===== Dataset content

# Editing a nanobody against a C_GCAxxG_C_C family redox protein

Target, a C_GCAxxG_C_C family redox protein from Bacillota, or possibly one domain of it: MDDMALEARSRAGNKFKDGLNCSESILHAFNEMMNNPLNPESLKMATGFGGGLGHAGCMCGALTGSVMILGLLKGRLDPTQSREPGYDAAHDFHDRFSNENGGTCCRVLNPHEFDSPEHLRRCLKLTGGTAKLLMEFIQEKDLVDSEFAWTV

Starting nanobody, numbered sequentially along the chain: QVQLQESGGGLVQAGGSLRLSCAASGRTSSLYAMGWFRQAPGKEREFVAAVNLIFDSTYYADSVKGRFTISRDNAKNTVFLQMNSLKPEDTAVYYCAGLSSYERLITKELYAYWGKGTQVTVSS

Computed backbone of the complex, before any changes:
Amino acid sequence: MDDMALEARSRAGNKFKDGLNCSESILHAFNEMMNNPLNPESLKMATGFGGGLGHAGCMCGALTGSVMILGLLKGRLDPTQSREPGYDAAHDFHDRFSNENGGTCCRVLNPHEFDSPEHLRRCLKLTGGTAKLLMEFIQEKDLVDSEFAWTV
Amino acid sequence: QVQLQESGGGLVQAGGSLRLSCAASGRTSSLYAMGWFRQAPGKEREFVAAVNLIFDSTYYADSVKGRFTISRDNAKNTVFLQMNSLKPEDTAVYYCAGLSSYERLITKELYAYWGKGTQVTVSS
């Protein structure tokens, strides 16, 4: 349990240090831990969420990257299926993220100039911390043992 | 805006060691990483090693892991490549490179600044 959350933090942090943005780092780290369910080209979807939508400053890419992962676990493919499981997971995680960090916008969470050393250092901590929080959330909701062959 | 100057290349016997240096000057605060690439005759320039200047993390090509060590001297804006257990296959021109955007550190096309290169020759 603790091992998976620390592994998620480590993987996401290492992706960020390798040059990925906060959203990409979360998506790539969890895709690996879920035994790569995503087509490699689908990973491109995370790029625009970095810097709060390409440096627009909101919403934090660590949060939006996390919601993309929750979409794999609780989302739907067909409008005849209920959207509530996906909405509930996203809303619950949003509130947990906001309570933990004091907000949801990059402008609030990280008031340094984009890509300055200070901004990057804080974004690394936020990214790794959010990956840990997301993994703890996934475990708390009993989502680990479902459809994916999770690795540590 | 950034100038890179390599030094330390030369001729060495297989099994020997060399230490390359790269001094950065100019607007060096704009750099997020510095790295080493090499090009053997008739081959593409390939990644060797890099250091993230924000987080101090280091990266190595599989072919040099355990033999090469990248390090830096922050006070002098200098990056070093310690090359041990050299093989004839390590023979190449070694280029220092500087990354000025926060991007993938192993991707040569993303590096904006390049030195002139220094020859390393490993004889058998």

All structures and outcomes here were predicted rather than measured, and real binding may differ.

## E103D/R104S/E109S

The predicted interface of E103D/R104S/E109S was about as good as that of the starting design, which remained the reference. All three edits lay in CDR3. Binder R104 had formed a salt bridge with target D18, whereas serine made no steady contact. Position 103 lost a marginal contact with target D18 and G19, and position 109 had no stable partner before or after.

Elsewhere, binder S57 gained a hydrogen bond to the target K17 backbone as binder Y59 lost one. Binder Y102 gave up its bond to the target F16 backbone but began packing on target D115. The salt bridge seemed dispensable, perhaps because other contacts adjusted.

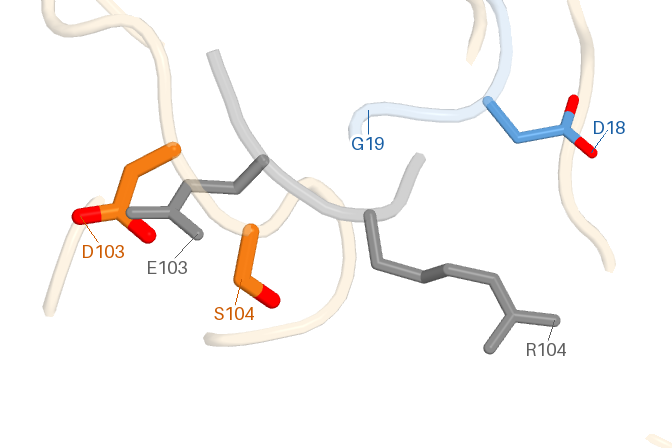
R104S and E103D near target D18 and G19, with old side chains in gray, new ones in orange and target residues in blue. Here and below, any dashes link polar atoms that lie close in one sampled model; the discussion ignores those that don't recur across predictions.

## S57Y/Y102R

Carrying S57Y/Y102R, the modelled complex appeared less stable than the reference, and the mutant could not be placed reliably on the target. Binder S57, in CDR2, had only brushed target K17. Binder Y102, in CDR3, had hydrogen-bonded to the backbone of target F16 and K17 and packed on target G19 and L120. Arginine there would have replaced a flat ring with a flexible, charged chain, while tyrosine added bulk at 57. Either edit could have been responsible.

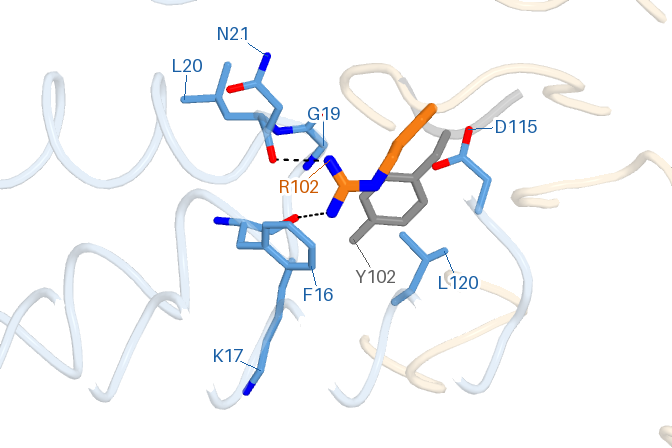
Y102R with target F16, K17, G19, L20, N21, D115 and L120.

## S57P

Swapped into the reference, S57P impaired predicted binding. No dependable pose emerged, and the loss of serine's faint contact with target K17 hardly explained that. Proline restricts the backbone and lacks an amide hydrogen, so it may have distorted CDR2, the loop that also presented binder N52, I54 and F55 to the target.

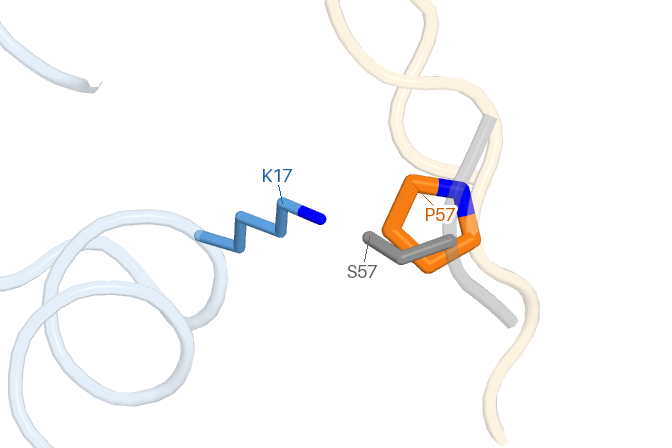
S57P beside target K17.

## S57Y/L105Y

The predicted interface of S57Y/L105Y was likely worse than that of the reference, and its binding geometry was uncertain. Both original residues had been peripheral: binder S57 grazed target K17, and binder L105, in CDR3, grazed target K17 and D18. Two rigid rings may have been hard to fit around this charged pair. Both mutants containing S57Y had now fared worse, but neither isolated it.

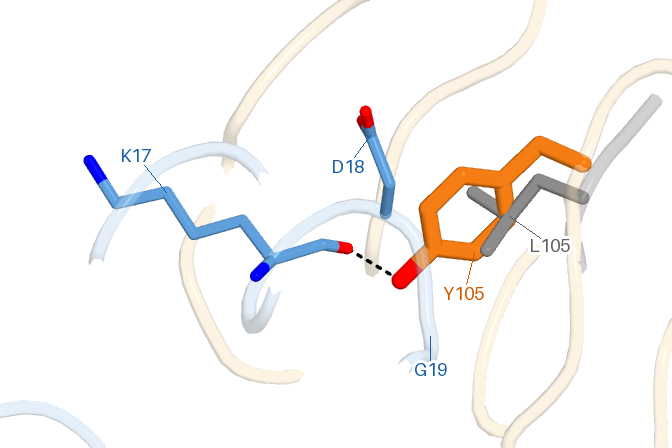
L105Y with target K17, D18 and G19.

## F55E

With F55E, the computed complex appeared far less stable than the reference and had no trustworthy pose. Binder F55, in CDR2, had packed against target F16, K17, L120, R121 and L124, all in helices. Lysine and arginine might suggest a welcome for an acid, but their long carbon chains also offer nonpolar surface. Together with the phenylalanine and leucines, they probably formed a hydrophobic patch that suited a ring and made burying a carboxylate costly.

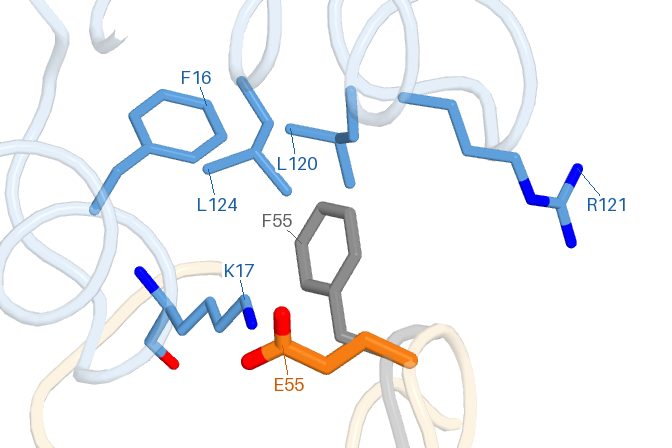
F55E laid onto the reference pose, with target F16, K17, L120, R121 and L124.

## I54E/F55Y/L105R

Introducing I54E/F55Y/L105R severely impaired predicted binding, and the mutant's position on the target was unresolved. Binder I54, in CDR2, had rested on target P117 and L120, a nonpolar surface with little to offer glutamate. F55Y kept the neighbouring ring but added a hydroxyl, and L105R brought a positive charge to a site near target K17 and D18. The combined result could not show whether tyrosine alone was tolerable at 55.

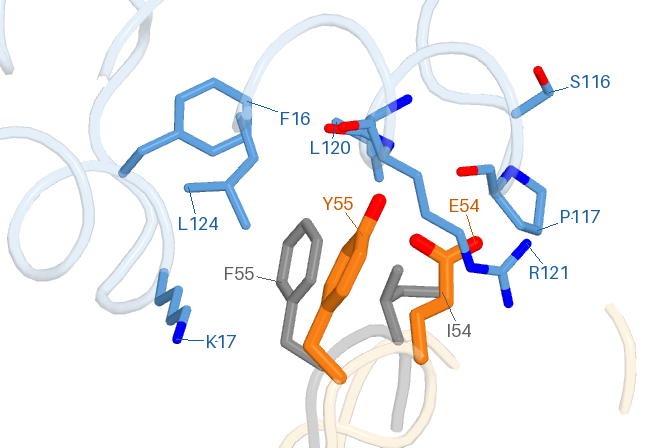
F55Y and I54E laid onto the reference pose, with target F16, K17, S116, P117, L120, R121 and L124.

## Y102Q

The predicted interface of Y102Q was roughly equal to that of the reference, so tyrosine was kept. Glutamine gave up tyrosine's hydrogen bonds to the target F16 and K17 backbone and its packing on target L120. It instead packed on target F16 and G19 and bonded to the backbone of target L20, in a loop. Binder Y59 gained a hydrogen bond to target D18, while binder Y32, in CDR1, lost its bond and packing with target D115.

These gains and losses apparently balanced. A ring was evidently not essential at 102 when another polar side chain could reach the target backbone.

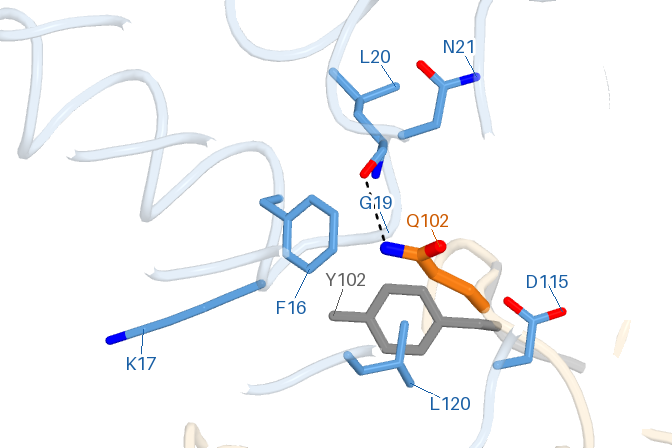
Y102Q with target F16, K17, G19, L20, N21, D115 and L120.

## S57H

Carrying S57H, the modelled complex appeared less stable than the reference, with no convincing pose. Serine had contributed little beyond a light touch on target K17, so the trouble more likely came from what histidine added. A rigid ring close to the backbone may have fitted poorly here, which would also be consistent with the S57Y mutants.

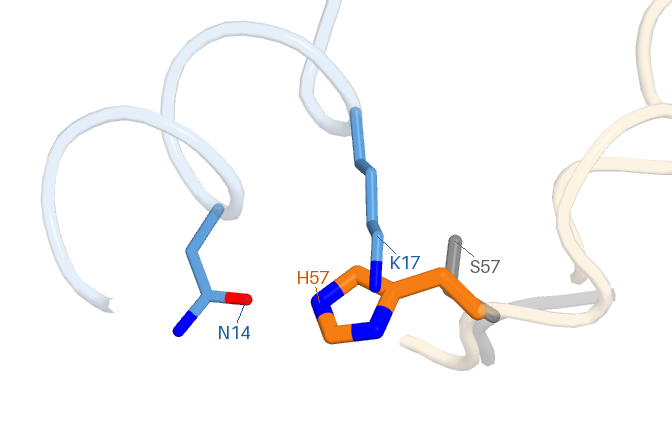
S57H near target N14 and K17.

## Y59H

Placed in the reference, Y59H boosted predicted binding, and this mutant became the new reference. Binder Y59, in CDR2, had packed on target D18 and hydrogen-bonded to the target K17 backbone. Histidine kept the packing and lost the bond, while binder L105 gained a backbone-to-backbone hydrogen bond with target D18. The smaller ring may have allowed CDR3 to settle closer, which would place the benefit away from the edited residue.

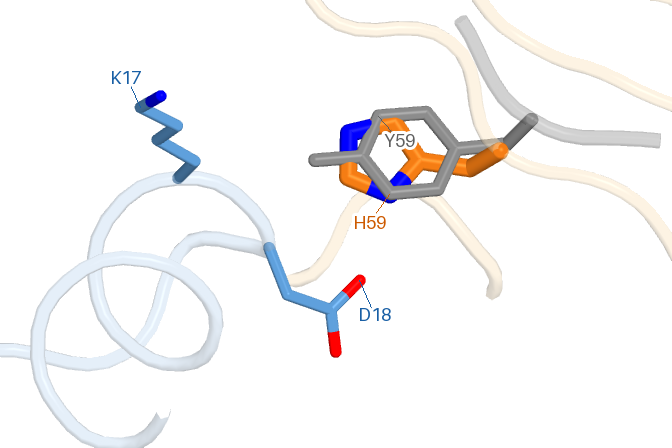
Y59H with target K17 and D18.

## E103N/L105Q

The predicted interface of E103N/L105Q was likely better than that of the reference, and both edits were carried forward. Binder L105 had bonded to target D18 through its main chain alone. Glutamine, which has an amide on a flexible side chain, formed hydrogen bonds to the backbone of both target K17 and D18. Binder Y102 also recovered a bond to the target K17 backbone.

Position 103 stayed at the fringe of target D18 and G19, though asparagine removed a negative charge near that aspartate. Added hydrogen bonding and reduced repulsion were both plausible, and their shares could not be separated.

==========

--- Work order ---
In the records above, find the lines holding "laid". Copy each one.

--- Reply ---
F55E laid onto the reference pose, with target F16, K17, L120, R121 and L124.
F55Y and I54E laid onto the reference pose, with target F16, K17, S116, P117, L120, R121 and L124.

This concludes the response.